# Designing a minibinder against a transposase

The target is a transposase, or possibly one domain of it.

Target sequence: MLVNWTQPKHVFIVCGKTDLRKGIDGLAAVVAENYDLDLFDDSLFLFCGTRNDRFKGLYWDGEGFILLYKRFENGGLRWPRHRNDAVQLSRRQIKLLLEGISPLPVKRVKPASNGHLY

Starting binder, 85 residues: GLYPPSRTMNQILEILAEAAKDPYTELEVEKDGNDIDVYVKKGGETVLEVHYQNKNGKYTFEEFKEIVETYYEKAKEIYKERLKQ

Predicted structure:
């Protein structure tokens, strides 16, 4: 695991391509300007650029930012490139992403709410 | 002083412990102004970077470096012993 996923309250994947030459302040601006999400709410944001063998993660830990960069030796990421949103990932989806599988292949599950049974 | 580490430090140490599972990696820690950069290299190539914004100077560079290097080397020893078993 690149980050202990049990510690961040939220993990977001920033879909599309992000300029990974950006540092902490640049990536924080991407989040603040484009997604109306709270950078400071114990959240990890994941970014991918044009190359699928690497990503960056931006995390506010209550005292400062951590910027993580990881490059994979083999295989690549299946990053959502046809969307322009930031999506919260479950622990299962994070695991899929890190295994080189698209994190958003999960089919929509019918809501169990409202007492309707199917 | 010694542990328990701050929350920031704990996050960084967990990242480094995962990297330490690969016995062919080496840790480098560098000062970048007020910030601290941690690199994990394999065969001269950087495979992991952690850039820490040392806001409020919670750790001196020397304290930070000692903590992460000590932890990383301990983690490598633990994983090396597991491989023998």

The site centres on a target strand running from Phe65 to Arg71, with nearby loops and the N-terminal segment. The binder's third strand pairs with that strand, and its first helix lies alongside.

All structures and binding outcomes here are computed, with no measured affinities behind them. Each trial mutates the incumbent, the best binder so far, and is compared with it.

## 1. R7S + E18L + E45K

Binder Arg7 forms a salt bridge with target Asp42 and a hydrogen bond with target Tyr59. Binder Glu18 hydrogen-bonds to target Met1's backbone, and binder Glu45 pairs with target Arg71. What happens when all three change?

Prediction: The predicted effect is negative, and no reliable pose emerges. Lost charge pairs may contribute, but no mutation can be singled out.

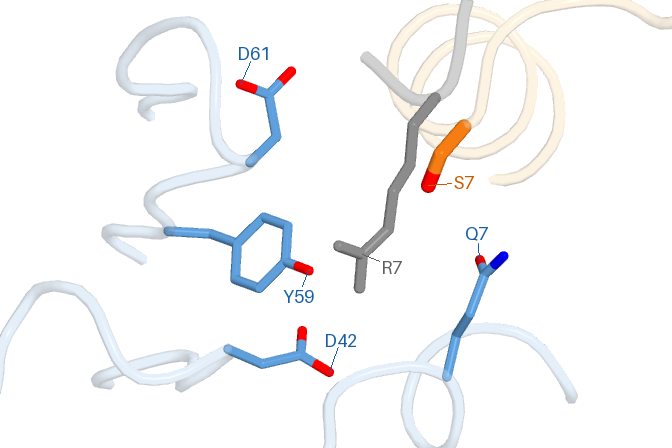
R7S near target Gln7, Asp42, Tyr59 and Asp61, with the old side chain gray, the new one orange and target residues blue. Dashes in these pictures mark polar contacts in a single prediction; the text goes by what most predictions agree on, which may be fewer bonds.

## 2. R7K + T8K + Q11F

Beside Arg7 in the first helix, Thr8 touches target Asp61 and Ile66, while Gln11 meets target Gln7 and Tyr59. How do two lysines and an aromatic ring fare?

== == ==

- Exercise objective: Pictures stay out; the records above are otherwise reproduced exactly.

- Response below:
# Designing a minibinder against a transposase

The target is a transposase, or possibly one domain of it.

Target sequence: MLVNWTQPKHVFIVCGKTDLRKGIDGLAAVVAENYDLDLFDDSLFLFCGTRNDRFKGLYWDGEGFILLYKRFENGGLRWPRHRNDAVQLSRRQIKLLLEGISPLPVKRVKPASNGHLY

Starting binder, 85 residues: GLYPPSRTMNQILEILAEAAKDPYTELEVEKDGNDIDVYVKKGGETVLEVHYQNKNGKYTFEEFKEIVETYYEKAKEIYKERLKQ

Predicted structure:
């Protein structure tokens, strides 16, 4: 695991391509300007650029930012490139992403709410 | 002083412990102004970077470096012993 996923309250994947030459302040601006999400709410944001063998993660830990960069030796990421949103990932989806599988292949599950049974 | 580490430090140490599972990696820690950069290299190539914004100077560079290097080397020893078993 690149980050202990049990510690961040939220993990977001920033879909599309992000300029990974950006540092902490640049990536924080991407989040603040484009997604109306709270950078400071114990959240990890994941970014991918044009190359699928690497990503960056931006995390506010209550005292400062951590910027993580990881490059994979083999295989690549299946990053959502046809969307322009930031999506919260479950622990299962994070695991899929890190295994080189698209994190958003999960089919929509019918809501169990409202007492309707199917 | 010694542990328990701050929350920031704990996050960084967990990242480094995962990297330490690969016995062919080496840790480098560098000062970048007020910030601290941690690199994990394999065969001269950087495979992991952690850039820490040392806001409020919670750790001196020397304290930070000692903590992460000590932890990383301990983690490598633990994983090396597991491989023998």

The site centres on a target strand running from Phe65 to Arg71, with nearby loops and the N-terminal segment. The binder's third strand pairs with that strand, and its first helix lies alongside.

All structures and binding outcomes here are computed, with no measured affinities behind them. Each trial mutates the incumbent, the best binder so far, and is compared with it.

## 1. R7S + E18L + E45K

Binder Arg7 forms a salt bridge with target Asp42 and a hydrogen bond with target Tyr59. Binder Glu18 hydrogen-bonds to target Met1's backbone, and binder Glu45 pairs with target Arg71. What happens when all three change?

Prediction: The predicted effect is negative, and no reliable pose emerges. Lost charge pairs may contribute, but no mutation can be singled out.

R7S near target Gln7, Asp42, Tyr59 and Asp61, with the old side chain gray, the new one orange and target residues blue. Dashes in these pictures mark polar contacts in a single prediction; the text goes by what most predictions agree on, which may be fewer bonds.

## 2. R7K + T8K + Q11F

Beside Arg7 in the first helix, Thr8 touches target Asp61 and Ile66, while Gln11 meets target Gln7 and Tyr59. How do two lysines and an aromatic ring fare?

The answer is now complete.